The objective of this research is to investigate a new concept of a biochemical analysis system made of motorized micro/nanosensors that offers unprecedented high sensitivity and detection speed of biomarkers, relevant to disease diagnosis and early intervention. Although significant efforts have been made in advancing nanosensors with extremely high sensitivity for bioanalysis, the low efficiency of the detection of molecules in fluidic samples remains a grand unmet challenge. The challenge arises from low attachment opportunities of molecules to a nanosensor at ultralow concentrations. This intrinsic problem has greatly hindered the practical applications of nanosensors in early disease diagnosis. In this work, an advanced actuation approach is proposed to realize a bioanalysis system, namely robotic nanolab, which will actively enhance the capture speed of molecules by utilizing arrays of ultrasensitive nanosensors. The high speed and sensitive bioanalysis system will be applied for the detection of multiple biomarkers of pancreas cancers for early-stage diagnosis. The proposed research will be combined with various educational and outreach efforts. A workshop will be organized that will gather leading researchers from both academia and industry to facilitate a discussion on nanosensors. Results will be disseminated in conferences. Demonstrations of device module will be conducted in specific events, including explore-UT (University of Texas at Austin) and Girl's Day, to inspire the public interest and awareness of new technological breakthroughs.

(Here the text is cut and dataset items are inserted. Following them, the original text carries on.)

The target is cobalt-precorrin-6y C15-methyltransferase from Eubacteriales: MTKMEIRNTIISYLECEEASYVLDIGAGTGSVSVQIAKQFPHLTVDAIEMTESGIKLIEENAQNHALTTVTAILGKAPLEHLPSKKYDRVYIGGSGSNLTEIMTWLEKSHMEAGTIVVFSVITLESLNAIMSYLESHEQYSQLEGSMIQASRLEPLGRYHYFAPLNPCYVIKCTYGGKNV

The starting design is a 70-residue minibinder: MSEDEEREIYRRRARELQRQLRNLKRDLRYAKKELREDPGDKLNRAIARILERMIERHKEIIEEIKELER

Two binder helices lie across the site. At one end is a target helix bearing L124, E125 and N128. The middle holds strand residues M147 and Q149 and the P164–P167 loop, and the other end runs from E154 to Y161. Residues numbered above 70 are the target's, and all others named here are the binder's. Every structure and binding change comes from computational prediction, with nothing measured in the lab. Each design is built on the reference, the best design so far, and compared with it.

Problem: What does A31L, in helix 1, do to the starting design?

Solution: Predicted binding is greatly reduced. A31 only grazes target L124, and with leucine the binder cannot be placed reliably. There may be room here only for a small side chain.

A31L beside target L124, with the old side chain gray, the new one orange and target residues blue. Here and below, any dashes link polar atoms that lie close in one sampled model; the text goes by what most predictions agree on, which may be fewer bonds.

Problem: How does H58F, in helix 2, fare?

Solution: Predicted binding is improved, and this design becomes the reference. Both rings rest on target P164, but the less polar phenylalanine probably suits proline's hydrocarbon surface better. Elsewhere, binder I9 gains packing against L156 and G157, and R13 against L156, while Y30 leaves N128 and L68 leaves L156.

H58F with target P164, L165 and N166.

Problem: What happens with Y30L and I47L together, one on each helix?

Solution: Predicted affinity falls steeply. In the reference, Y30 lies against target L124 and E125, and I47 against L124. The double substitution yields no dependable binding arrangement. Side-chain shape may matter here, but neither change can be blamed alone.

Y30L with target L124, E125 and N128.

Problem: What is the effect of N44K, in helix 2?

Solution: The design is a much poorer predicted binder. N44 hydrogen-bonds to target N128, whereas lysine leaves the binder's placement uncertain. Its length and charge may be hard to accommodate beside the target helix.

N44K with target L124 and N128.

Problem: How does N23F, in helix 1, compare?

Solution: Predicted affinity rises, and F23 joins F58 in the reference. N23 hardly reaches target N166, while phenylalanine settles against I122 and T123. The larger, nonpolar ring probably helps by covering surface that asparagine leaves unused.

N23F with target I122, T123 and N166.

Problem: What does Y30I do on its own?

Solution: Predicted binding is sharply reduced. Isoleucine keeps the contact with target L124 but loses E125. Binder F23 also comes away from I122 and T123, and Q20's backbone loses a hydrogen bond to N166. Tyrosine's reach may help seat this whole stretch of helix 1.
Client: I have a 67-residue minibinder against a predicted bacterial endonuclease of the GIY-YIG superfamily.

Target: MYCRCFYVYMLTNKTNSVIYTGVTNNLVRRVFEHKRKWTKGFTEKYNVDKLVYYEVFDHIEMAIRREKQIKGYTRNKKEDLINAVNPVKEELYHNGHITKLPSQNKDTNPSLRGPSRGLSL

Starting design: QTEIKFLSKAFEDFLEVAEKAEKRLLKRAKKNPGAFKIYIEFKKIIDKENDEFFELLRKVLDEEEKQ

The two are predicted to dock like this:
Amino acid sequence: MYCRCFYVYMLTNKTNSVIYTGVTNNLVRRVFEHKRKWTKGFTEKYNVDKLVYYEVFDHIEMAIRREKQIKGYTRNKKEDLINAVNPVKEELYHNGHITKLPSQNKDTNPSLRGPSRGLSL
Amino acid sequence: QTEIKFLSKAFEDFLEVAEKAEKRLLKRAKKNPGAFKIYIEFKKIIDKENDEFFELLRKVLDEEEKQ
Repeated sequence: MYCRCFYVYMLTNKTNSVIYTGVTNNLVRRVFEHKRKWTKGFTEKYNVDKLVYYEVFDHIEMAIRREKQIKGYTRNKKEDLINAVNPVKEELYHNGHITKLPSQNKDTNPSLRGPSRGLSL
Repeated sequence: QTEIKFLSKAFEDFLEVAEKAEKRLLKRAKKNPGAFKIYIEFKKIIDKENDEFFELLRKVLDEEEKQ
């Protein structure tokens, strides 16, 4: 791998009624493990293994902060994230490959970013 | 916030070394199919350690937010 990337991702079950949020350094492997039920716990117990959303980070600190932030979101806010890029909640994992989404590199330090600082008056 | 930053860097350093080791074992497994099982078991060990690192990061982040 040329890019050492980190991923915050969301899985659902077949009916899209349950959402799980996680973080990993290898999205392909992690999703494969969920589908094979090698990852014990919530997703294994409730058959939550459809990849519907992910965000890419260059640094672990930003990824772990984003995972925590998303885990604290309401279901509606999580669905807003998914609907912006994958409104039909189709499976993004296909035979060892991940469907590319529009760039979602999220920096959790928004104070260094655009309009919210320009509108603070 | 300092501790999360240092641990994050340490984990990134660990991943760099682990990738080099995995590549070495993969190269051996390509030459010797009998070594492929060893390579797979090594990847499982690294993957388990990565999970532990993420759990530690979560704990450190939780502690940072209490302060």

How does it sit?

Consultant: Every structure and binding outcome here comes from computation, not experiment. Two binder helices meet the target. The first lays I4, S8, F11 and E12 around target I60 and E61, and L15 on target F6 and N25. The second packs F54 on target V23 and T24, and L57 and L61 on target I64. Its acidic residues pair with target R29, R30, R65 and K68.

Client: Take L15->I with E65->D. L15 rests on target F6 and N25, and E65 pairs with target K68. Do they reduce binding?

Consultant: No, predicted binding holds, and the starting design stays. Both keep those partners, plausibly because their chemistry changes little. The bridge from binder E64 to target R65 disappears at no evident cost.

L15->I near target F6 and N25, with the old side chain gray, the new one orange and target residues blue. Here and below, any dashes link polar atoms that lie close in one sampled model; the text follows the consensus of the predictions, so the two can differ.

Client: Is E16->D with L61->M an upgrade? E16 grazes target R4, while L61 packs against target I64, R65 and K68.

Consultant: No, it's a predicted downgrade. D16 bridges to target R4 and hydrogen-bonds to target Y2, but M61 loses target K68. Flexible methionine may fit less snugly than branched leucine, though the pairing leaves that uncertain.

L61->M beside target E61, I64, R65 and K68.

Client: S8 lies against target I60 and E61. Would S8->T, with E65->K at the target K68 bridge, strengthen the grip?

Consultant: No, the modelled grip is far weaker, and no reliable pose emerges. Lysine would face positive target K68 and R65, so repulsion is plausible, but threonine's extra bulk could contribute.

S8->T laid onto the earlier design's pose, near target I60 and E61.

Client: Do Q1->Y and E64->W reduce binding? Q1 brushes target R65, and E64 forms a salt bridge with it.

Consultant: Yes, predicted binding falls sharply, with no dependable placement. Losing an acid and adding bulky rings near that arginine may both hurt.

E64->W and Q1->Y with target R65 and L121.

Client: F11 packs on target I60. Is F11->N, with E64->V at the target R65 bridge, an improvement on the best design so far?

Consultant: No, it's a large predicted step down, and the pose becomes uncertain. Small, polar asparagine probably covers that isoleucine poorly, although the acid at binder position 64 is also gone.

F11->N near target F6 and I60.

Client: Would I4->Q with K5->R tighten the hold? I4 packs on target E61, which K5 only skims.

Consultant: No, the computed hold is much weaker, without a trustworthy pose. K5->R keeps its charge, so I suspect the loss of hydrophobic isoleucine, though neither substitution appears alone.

In recent years, researchers have developed nanoscale sensors with sensitivity at the single-molecule level. However, the nanoscale features of these devices that enable ultrasensitive detection undesirably results in low detection speed, due to the low probability of molecules captured by small sensing areas. The difficulties are further compounded by the complex fabrication and integration schemes. To overcome these issues, the objective of this research is to investigate a new concept of motorized nanolab to offer unprecedented ultrasensitivity, motion control, and robustness for biodetection and analysis. The motorized nanolab will be realized by arrays of Raman micro/nanosensors with highly reproducible detection scheme. The system will be controlled intelligently and efficiently for high-speed detection of cancer biomarkers. The detection time of biomarkers at low concentrations could be substantially reduced, e.g. from hours to minutes. If successful, this research could inspire an innovative class of biosensors for early cancer detection and intervention.
This award reflects NSF's statutory mission and has been deemed worthy of support through evaluation using the Foundation's intellectual merit and broader impacts review criteria.